#### [What this task involves]
Would you write out the listing verbatim and skip every picture in it?
** Exercise materials follows **
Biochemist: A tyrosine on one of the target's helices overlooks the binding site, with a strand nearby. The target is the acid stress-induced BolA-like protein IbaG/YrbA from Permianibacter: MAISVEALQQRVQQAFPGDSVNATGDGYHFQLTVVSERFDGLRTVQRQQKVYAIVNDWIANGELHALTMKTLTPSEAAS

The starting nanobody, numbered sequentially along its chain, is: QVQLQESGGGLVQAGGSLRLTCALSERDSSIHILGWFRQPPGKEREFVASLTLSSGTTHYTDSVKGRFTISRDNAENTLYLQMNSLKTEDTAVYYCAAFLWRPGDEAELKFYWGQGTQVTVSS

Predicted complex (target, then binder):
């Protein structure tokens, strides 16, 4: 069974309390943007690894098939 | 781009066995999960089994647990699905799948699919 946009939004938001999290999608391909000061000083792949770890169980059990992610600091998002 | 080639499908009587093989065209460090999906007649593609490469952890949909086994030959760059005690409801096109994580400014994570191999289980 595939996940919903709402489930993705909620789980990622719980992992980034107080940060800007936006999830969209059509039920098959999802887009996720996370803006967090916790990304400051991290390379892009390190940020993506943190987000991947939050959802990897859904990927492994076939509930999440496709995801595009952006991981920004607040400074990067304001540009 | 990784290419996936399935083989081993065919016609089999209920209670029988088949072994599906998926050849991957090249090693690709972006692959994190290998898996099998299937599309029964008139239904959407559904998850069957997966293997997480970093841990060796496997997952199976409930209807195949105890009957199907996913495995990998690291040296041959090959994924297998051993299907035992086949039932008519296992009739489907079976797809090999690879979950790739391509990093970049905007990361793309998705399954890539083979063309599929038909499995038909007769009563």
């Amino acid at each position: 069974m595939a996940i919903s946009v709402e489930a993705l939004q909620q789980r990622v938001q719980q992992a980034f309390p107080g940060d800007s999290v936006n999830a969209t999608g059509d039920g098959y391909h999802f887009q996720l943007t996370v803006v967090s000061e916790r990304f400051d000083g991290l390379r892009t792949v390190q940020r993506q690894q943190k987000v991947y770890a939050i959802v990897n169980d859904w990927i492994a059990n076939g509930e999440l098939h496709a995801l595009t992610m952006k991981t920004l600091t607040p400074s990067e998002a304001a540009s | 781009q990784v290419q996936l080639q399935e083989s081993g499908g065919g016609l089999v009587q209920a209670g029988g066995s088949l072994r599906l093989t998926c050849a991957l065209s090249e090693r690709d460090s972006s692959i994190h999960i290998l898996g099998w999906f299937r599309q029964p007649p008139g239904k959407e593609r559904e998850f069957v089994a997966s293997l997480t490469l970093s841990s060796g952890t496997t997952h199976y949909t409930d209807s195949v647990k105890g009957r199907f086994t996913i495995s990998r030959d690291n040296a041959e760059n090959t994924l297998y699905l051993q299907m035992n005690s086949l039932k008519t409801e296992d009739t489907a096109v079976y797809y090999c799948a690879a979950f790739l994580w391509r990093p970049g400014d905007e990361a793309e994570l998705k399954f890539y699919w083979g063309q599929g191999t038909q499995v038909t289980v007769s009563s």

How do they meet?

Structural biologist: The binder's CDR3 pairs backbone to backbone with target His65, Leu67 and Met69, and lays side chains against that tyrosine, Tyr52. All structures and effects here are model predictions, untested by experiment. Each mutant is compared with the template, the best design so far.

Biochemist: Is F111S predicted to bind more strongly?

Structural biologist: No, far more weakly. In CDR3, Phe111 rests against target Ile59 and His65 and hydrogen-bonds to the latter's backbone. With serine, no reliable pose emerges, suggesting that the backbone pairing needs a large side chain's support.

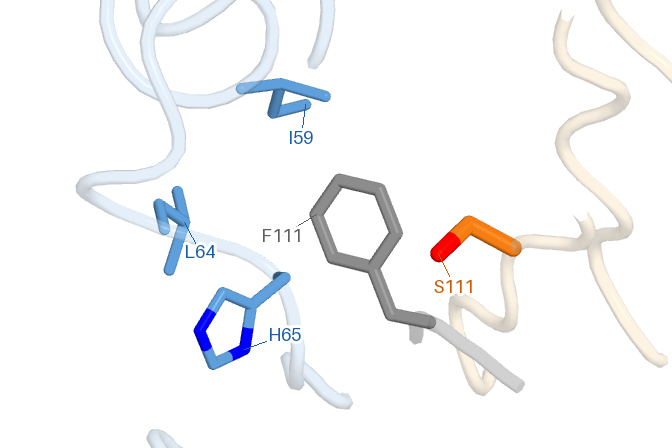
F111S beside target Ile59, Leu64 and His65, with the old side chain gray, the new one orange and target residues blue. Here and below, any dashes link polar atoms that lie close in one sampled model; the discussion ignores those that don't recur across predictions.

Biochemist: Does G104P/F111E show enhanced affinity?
** End of Exercise materials **
#### [Exercise answer]
Biochemist: A tyrosine on one of the target's helices overlooks the binding site, with a strand nearby. The target is the acid stress-induced BolA-like protein IbaG/YrbA from Permianibacter: MAISVEALQQRVQQAFPGDSVNATGDGYHFQLTVVSERFDGLRTVQRQQKVYAIVNDWIANGELHALTMKTLTPSEAAS

The starting nanobody, numbered sequentially along its chain, is: QVQLQESGGGLVQAGGSLRLTCALSERDSSIHILGWFRQPPGKEREFVASLTLSSGTTHYTDSVKGRFTISRDNAENTLYLQMNSLKTEDTAVYYCAAFLWRPGDEAELKFYWGQGTQVTVSS

Predicted complex (target, then binder):
């Protein structure tokens, strides 16, 4: 069974309390943007690894098939 | 781009066995999960089994647990699905799948699919 946009939004938001999290999608391909000061000083792949770890169980059990992610600091998002 | 080639499908009587093989065209460090999906007649593609490469952890949909086994030959760059005690409801096109994580400014994570191999289980 595939996940919903709402489930993705909620789980990622719980992992980034107080940060800007936006999830969209059509039920098959999802887009996720996370803006967090916790990304400051991290390379892009390190940020993506943190987000991947939050959802990897859904990927492994076939509930999440496709995801595009952006991981920004607040400074990067304001540009 | 990784290419996936399935083989081993065919016609089999209920209670029988088949072994599906998926050849991957090249090693690709972006692959994190290998898996099998299937599309029964008139239904959407559904998850069957997966293997997480970093841990060796496997997952199976409930209807195949105890009957199907996913495995990998690291040296041959090959994924297998051993299907035992086949039932008519296992009739489907079976797809090999690879979950790739391509990093970049905007990361793309998705399954890539083979063309599929038909499995038909007769009563």
């Amino acid at each position: 069974m595939a996940i919903s946009v709402e489930a993705l939004q909620q789980r990622v938001q719980q992992a980034f309390p107080g940060d800007s999290v936006n999830a969209t999608g059509d039920g098959y391909h999802f887009q996720l943007t996370v803006v967090s000061e916790r990304f400051d000083g991290l390379r892009t792949v390190q940020r993506q690894q943190k987000v991947y770890a939050i959802v990897n169980d859904w990927i492994a059990n076939g509930e999440l098939h496709a995801l595009t992610m952006k991981t920004l600091t607040p400074s990067e998002a304001a540009s | 781009q990784v290419q996936l080639q399935e083989s081993g499908g065919g016609l089999v009587q209920a209670g029988g066995s088949l072994r599906l093989t998926c050849a991957l065209s090249e090693r690709d460090s972006s692959i994190h999960i290998l898996g099998w999906f299937r599309q029964p007649p008139g239904k959407e593609r559904e998850f069957v089994a997966s293997l997480t490469l970093s841990s060796g952890t496997t997952h199976y949909t409930d209807s195949v647990k105890g009957r199907f086994t996913i495995s990998r030959d690291n040296a041959e760059n090959t994924l297998y699905l051993q299907m035992n005690s086949l039932k008519t409801e296992d009739t489907a096109v079976y797809y090999c799948a690879a979950f790739l994580w391509r990093p970049g400014d905007e990361a793309e994570l998705k399954f890539y699919w083979g063309q599929g191999t038909q499995v038909t289980v007769s009563s």

How do they meet?

Structural biologist: The binder's CDR3 pairs backbone to backbone with target His65, Leu67 and Met69, and lays side chains against that tyrosine, Tyr52. All structures and effects here are model predictions, untested by experiment. Each mutant is compared with the template, the best design so far.

Biochemist: Is F111S predicted to bind more strongly?

Structural biologist: No, far more weakly. In CDR3, Phe111 rests against target Ile59 and His65 and hydrogen-bonds to the latter's backbone. With serine, no reliable pose emerges, suggesting that the backbone pairing needs a large side chain's support.

F111S beside target Ile59, Leu64 and His65, with the old side chain gray, the new one orange and target residues blue. Here and below, any dashes link polar atoms that lie close in one sampled model; the discussion ignores those that don't recur across predictions.

Biochemist: Does G104P/F111E show enhanced affinity?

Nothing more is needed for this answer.